Aim of the task: Print the records below word for word, beginning with the first line and ending once the line containing "HC and LC mark" is printed.

Task data Block Start

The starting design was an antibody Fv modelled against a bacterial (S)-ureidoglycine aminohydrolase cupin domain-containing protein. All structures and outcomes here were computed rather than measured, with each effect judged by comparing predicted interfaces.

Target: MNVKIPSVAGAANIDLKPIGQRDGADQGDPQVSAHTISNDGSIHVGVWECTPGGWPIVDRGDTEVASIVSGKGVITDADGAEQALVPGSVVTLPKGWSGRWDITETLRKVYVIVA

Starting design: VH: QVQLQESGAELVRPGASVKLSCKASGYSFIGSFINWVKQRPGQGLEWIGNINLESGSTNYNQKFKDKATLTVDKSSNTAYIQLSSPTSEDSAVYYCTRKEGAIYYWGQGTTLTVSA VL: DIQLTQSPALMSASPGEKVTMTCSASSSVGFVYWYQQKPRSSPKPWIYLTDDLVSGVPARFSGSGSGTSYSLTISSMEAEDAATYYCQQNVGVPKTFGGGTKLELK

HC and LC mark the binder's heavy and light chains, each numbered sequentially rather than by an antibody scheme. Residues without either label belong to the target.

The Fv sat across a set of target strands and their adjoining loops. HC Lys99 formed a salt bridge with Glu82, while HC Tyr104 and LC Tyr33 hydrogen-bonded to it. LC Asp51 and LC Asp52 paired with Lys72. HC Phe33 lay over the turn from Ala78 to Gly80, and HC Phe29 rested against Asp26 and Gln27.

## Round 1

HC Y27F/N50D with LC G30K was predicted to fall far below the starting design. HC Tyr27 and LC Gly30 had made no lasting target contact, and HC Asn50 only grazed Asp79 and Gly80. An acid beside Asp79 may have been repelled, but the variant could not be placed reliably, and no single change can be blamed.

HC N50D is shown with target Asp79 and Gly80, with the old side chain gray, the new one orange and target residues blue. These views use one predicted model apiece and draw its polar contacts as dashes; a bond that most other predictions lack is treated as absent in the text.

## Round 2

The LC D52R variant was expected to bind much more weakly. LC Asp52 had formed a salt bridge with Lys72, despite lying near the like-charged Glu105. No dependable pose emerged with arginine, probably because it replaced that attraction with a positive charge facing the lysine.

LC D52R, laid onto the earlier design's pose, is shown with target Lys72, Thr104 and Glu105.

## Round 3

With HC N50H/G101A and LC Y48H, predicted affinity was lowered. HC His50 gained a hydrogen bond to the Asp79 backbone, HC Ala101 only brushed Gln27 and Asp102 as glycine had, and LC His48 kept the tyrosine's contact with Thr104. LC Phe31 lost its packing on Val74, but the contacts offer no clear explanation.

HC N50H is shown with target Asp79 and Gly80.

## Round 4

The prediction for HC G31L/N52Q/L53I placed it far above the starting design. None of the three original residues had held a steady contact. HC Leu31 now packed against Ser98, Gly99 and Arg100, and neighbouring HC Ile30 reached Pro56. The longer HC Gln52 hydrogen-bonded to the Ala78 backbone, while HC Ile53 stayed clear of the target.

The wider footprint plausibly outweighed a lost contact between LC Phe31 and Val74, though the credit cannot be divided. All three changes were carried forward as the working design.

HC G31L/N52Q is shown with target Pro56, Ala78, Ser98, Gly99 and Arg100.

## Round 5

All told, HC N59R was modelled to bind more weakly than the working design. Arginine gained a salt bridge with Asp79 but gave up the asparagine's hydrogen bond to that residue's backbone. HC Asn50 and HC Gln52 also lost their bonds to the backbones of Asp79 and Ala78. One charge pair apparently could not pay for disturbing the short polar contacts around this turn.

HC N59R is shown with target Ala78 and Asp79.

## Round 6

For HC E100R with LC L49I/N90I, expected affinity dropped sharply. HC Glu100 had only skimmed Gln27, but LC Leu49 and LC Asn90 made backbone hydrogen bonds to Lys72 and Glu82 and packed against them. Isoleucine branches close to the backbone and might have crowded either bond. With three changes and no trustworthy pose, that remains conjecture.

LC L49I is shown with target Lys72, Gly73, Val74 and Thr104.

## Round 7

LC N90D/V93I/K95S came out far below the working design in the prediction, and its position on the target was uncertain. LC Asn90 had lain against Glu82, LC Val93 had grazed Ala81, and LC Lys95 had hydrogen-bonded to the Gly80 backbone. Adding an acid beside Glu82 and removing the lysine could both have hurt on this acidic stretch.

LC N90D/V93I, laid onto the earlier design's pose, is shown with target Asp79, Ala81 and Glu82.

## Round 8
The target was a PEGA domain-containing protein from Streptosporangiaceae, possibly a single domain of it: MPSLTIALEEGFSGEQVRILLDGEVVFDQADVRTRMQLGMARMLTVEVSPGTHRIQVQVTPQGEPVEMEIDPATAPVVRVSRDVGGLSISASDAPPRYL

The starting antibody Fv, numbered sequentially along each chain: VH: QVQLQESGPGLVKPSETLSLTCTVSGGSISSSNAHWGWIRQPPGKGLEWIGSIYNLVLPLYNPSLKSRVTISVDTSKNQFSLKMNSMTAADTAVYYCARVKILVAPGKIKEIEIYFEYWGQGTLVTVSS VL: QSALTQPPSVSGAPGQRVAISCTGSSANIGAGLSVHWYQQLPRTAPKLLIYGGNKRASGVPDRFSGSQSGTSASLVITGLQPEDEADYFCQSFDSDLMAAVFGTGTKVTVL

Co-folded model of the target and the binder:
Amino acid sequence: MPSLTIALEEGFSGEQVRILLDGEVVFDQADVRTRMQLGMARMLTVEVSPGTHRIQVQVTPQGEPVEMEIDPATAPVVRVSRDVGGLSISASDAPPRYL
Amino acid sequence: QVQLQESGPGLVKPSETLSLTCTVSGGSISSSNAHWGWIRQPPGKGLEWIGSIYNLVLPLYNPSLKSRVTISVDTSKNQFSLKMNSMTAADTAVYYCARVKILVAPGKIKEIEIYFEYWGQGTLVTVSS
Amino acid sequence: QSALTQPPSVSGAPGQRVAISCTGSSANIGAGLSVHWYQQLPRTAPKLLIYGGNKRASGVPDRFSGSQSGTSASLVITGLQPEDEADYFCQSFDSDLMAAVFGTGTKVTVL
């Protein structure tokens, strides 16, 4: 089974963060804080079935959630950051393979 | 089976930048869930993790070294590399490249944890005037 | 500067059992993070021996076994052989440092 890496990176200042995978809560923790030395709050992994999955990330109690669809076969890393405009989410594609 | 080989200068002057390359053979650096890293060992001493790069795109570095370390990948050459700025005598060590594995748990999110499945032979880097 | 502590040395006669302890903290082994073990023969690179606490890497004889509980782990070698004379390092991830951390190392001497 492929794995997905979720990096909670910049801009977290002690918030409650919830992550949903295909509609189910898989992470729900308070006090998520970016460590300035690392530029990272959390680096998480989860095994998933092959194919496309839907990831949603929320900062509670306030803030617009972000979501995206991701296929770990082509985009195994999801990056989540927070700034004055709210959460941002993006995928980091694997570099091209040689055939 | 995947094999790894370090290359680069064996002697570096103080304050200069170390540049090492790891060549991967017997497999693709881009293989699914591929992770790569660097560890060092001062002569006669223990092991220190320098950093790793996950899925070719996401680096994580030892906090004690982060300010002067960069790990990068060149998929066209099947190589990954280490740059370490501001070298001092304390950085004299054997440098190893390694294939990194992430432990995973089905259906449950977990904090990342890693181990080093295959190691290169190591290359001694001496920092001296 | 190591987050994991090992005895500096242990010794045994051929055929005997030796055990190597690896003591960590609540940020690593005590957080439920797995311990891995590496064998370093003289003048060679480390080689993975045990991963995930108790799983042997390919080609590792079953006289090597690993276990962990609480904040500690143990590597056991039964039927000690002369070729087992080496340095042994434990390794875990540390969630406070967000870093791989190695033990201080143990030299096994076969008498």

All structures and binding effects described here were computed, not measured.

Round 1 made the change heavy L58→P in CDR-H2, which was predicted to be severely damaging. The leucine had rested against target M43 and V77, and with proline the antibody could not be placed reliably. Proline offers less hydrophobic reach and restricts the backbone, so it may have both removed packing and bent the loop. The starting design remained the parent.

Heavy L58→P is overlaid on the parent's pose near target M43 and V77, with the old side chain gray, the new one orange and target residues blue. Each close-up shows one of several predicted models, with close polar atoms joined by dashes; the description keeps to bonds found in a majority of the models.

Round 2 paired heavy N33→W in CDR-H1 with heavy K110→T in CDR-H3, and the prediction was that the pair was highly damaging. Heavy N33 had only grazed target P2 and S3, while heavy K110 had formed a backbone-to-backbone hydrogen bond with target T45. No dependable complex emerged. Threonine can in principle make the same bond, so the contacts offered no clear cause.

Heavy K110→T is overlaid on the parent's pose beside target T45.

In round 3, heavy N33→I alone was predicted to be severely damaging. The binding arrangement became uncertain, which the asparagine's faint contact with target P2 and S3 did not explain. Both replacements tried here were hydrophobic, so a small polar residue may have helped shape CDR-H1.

Task data Block End

Reply:
The starting design was an antibody Fv modelled against a bacterial (S)-ureidoglycine aminohydrolase cupin domain-containing protein. All structures and outcomes here were computed rather than measured, with each effect judged by comparing predicted interfaces.

Target: MNVKIPSVAGAANIDLKPIGQRDGADQGDPQVSAHTISNDGSIHVGVWECTPGGWPIVDRGDTEVASIVSGKGVITDADGAEQALVPGSVVTLPKGWSGRWDITETLRKVYVIVA

Starting design: VH: QVQLQESGAELVRPGASVKLSCKASGYSFIGSFINWVKQRPGQGLEWIGNINLESGSTNYNQKFKDKATLTVDKSSNTAYIQLSSPTSEDSAVYYCTRKEGAIYYWGQGTTLTVSA VL: DIQLTQSPALMSASPGEKVTMTCSASSSVGFVYWYQQKPRSSPKPWIYLTDDLVSGVPARFSGSGSGTSYSLTISSMEAEDAATYYCQQNVGVPKTFGGGTKLELK

HC and LC mark the binder's heavy and light chains, each numbered sequentially rather than by an antibody scheme. Residues without either label belong to the target.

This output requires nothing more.